(Collection entries)

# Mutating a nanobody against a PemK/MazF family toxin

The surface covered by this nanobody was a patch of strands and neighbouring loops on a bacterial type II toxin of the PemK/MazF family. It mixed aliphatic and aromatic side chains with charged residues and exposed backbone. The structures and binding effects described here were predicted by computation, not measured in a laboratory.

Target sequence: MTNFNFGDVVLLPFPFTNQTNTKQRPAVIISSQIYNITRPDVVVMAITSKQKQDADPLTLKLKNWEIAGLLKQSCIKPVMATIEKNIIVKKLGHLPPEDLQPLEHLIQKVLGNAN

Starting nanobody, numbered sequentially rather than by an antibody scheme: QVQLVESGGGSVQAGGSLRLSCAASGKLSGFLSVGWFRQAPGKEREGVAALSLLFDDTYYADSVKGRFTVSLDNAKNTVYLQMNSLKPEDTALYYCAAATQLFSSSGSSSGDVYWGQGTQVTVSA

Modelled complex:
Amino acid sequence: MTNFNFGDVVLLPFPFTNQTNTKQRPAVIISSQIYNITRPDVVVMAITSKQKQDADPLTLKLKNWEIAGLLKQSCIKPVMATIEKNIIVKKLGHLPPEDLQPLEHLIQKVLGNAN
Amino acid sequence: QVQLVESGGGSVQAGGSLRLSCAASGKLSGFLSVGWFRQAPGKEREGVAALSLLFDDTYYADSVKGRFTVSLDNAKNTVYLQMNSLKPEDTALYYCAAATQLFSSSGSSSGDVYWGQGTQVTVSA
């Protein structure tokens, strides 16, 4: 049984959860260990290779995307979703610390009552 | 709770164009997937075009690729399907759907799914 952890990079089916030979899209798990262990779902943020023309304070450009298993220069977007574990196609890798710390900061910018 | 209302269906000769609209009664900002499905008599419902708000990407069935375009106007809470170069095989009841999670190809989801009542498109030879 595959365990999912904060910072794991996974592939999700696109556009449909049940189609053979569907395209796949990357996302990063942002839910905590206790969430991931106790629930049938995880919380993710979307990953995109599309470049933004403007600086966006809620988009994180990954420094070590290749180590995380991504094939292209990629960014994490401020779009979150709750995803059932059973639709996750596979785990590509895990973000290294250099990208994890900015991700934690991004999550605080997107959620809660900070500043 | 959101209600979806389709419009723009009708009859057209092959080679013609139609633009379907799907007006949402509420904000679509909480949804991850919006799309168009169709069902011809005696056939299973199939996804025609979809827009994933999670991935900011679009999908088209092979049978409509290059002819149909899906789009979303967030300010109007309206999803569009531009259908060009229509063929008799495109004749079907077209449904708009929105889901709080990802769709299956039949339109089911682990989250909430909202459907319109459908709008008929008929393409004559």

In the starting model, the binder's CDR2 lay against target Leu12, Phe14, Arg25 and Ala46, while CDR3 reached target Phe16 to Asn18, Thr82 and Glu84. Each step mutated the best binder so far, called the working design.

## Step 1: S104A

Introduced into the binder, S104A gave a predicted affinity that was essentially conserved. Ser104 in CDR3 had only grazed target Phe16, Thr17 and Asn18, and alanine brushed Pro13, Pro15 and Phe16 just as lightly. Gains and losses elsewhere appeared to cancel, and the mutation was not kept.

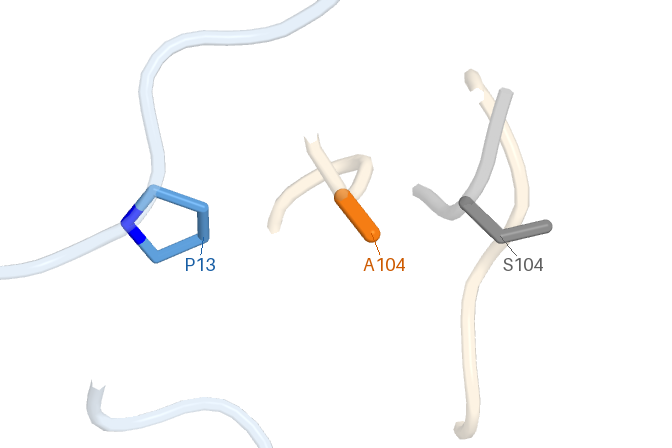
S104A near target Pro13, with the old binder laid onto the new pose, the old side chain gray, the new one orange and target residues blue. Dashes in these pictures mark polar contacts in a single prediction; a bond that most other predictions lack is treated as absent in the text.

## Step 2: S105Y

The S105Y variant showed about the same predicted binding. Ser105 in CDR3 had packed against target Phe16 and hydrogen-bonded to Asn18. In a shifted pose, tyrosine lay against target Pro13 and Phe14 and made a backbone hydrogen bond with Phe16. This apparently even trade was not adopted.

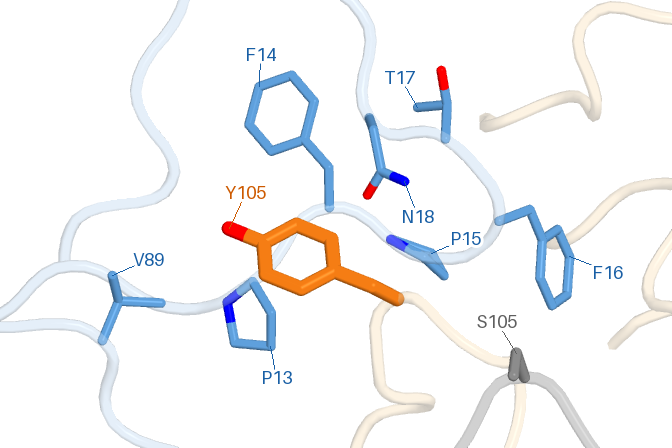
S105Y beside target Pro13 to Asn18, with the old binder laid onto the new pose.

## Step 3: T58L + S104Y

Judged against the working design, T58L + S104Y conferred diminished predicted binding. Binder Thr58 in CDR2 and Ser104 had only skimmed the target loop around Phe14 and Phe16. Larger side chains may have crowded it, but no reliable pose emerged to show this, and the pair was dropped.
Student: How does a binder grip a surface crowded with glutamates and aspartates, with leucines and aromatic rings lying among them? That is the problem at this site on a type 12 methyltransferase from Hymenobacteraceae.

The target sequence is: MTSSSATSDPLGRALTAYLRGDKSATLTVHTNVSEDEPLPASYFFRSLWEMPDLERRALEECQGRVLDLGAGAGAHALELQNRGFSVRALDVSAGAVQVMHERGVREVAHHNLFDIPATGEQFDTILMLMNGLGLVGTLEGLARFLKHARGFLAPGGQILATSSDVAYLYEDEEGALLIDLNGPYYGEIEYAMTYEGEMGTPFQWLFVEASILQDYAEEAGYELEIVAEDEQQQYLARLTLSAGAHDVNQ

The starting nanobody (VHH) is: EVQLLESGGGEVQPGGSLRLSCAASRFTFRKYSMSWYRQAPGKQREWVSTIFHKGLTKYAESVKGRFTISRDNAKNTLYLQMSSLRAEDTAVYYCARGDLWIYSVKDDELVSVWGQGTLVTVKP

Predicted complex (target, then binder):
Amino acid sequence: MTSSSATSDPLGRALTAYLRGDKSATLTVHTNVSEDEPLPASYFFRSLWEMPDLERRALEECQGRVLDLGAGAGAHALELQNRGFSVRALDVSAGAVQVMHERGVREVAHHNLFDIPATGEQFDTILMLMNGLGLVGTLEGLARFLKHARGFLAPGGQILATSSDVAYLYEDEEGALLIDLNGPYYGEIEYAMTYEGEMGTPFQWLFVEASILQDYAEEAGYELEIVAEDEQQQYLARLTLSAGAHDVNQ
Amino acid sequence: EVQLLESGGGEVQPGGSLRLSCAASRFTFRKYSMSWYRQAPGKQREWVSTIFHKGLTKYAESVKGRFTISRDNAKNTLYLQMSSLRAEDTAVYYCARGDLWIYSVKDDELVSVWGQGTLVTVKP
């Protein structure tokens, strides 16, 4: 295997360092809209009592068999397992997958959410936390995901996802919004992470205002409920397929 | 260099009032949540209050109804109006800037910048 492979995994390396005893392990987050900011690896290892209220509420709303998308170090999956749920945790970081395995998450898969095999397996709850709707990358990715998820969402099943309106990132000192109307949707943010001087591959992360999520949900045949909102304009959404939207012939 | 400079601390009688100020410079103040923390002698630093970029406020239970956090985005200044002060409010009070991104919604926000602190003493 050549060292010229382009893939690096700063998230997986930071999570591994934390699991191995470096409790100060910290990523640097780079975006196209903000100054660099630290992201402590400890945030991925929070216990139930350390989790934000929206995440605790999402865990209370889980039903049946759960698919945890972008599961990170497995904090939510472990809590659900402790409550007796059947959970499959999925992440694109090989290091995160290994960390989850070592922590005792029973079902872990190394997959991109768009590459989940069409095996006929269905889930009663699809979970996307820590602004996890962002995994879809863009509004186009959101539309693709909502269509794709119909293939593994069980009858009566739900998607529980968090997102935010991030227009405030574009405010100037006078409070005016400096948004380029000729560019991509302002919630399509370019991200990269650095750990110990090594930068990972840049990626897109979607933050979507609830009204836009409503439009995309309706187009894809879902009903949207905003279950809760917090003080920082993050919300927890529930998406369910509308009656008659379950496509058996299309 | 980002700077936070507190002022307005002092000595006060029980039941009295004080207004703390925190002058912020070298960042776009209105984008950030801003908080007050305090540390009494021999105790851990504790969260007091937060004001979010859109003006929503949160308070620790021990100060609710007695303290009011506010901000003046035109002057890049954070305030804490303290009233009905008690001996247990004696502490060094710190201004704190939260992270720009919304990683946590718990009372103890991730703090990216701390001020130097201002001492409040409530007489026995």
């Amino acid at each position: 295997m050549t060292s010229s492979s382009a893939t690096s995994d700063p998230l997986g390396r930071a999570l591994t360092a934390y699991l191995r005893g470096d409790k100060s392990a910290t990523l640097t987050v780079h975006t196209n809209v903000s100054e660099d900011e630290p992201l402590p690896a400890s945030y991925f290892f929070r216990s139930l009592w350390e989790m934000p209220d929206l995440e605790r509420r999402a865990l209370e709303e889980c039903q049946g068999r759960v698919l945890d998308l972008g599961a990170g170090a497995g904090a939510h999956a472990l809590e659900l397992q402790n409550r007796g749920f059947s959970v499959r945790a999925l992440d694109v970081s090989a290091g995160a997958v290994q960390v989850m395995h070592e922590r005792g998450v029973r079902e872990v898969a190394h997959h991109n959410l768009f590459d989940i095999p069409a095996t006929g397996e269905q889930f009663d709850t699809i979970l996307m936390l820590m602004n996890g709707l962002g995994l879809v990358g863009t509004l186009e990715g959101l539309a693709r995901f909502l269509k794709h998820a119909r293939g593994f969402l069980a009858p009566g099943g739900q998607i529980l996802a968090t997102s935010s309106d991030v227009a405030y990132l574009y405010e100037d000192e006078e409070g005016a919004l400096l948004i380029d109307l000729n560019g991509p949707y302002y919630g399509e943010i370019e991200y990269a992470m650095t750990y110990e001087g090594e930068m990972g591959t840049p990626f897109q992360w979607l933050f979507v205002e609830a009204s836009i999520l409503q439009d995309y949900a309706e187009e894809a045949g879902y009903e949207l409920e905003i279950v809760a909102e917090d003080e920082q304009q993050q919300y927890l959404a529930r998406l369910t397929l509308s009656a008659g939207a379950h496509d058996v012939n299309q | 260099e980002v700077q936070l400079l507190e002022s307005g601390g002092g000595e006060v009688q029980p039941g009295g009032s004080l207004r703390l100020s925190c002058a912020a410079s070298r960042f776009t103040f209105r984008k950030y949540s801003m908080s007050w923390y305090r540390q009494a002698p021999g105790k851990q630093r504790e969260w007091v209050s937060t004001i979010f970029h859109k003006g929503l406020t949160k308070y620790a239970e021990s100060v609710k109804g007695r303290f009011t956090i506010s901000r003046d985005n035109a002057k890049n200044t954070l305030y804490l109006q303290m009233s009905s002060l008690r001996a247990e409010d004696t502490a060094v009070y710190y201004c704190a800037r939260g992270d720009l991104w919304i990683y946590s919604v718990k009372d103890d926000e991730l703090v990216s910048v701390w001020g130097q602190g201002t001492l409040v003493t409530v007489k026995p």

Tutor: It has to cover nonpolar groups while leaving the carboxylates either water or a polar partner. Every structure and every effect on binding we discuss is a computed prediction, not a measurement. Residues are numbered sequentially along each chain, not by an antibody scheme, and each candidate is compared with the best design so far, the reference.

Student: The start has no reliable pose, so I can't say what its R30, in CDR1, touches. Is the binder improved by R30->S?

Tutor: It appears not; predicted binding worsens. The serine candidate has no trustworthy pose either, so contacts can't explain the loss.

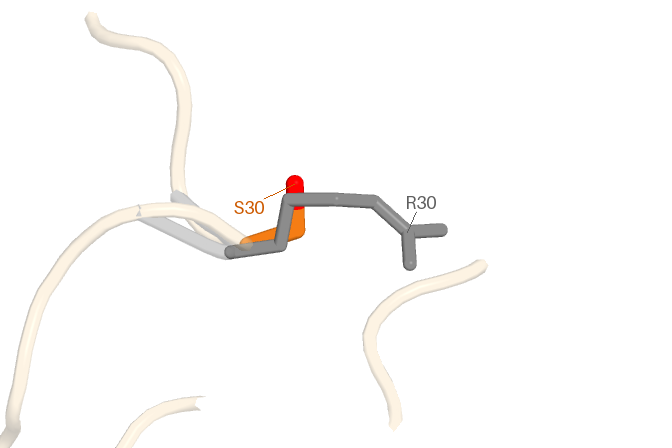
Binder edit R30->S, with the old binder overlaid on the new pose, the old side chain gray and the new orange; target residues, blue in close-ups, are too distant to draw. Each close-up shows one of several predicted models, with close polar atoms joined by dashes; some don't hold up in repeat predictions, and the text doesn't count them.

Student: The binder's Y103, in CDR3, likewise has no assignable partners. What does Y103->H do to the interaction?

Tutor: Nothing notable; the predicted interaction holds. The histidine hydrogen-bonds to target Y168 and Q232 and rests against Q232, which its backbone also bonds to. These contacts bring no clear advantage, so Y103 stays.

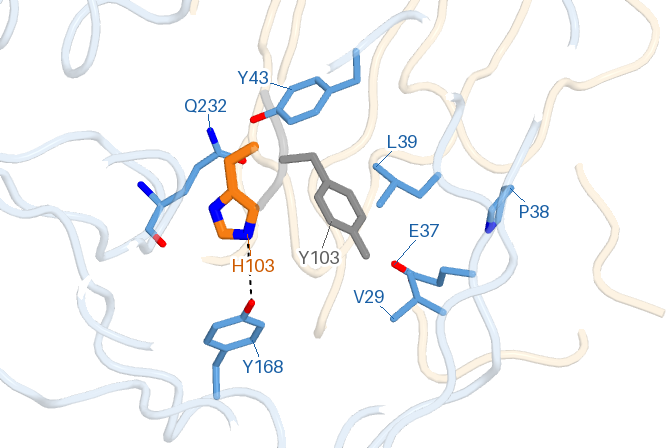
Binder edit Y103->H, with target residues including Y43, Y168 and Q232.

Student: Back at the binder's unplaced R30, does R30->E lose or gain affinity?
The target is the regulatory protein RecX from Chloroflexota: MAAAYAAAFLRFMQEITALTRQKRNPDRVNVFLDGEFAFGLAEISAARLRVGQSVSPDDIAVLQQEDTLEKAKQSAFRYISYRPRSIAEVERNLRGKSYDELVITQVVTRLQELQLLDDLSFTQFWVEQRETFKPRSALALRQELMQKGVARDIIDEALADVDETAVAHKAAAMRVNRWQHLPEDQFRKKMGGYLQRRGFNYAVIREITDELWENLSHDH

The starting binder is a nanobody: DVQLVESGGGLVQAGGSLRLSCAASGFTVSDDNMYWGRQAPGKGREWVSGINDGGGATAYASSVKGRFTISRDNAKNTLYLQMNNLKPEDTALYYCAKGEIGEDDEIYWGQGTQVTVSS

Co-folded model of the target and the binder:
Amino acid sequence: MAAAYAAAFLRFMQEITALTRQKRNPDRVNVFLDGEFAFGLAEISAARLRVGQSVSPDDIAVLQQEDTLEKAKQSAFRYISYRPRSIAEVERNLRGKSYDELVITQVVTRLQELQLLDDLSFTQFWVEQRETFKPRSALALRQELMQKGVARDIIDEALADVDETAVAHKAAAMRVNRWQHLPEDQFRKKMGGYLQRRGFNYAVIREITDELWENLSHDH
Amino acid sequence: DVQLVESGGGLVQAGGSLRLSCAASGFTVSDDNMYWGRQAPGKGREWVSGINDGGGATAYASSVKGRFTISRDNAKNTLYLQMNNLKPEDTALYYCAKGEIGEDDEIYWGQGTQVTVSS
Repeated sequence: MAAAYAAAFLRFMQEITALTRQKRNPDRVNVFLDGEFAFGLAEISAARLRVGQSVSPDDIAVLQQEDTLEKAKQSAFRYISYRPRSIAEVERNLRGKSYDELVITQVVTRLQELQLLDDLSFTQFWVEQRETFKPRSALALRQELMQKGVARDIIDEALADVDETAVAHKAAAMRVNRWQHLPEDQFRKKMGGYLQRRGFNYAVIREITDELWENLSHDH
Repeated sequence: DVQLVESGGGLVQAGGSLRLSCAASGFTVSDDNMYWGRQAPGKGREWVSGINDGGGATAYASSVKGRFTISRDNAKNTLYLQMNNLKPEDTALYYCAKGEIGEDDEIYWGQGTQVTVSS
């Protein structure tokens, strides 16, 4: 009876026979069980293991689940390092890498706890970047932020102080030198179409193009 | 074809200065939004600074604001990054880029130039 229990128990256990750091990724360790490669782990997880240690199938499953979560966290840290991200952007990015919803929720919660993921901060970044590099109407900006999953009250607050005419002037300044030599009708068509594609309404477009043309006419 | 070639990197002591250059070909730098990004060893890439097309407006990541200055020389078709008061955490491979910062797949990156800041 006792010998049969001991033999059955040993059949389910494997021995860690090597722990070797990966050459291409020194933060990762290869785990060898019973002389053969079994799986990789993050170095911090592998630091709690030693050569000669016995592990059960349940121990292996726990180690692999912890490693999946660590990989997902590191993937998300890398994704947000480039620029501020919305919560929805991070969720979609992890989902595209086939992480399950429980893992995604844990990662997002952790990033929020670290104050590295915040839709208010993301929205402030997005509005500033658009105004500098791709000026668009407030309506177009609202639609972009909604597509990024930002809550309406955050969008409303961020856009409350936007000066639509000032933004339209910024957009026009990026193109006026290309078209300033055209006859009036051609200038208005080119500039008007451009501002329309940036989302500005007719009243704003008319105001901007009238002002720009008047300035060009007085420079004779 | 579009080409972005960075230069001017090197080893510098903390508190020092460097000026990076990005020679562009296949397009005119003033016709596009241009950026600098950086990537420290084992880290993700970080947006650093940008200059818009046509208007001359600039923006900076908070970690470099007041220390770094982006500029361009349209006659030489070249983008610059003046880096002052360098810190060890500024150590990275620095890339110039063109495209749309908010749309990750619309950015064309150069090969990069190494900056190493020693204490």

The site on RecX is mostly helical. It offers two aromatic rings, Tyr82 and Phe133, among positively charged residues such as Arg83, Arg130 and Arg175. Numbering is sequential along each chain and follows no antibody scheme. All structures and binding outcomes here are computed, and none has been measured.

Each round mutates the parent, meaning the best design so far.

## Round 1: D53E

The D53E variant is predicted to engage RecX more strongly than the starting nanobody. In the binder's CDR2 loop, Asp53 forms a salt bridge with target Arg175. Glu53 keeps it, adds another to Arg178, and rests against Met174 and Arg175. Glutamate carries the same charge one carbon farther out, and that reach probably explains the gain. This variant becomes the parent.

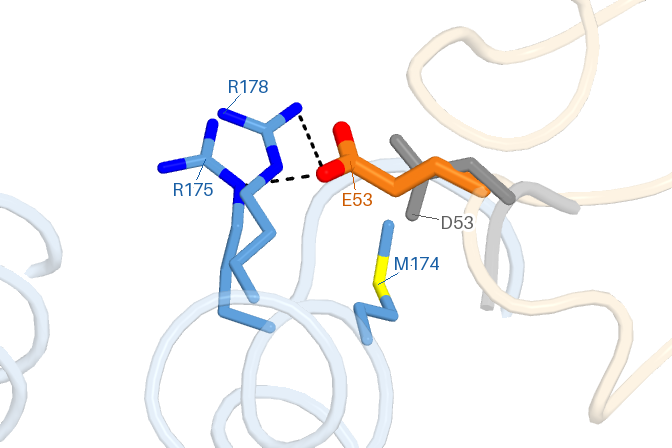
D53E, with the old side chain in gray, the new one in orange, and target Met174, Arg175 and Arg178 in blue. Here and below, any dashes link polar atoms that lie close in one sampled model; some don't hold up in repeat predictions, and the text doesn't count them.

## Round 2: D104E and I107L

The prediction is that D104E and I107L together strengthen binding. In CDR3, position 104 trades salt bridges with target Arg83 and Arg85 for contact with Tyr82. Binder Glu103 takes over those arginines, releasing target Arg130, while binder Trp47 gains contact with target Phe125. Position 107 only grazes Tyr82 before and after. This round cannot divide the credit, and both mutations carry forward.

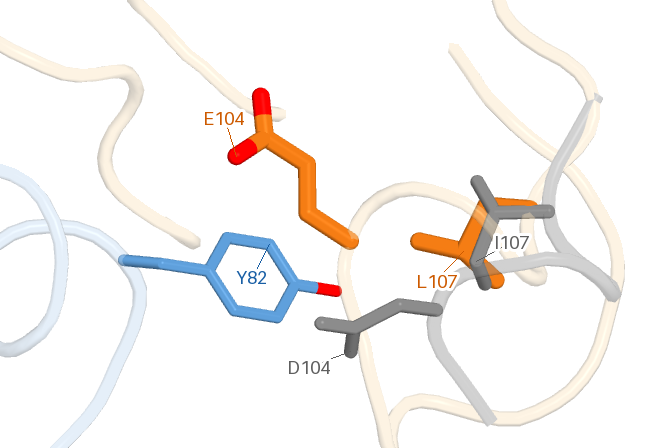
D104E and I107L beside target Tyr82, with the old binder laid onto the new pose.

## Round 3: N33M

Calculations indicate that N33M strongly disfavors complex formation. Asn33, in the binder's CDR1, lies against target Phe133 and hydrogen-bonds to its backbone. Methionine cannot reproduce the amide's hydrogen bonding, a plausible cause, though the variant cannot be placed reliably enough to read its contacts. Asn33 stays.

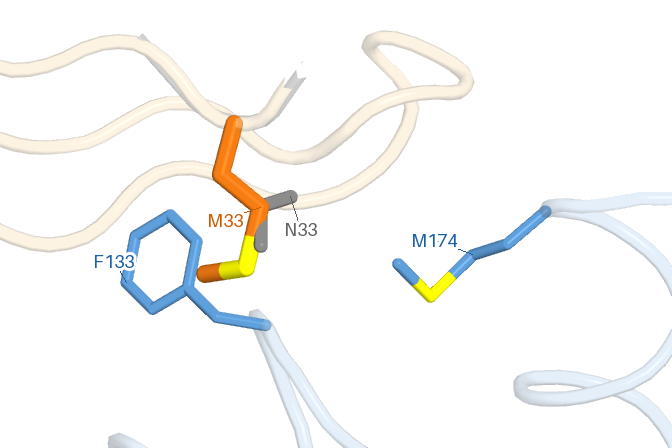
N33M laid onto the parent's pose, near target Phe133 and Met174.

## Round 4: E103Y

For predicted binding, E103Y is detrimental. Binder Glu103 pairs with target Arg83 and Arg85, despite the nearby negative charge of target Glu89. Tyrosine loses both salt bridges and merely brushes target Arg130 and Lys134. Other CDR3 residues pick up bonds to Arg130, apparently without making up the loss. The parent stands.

◆ Task item
Output only an exact transcription of the lines above from the one with "Judged against the" up to and including the one with "Student: How does".

◆ Answer to the problem
Judged against the working design, T58L + S104Y conferred diminished predicted binding. Binder Thr58 in CDR2 and Ser104 had only skimmed the target loop around Phe14 and Phe16. Larger side chains may have crowded it, but no reliable pose emerged to show this, and the pair was dropped.
Student: How does a binder grip a surface crowded with glutamates and aspartates, with leucines and aromatic rings lying among them? That is the problem at this site on a type 12 methyltransferase from Hymenobacteraceae.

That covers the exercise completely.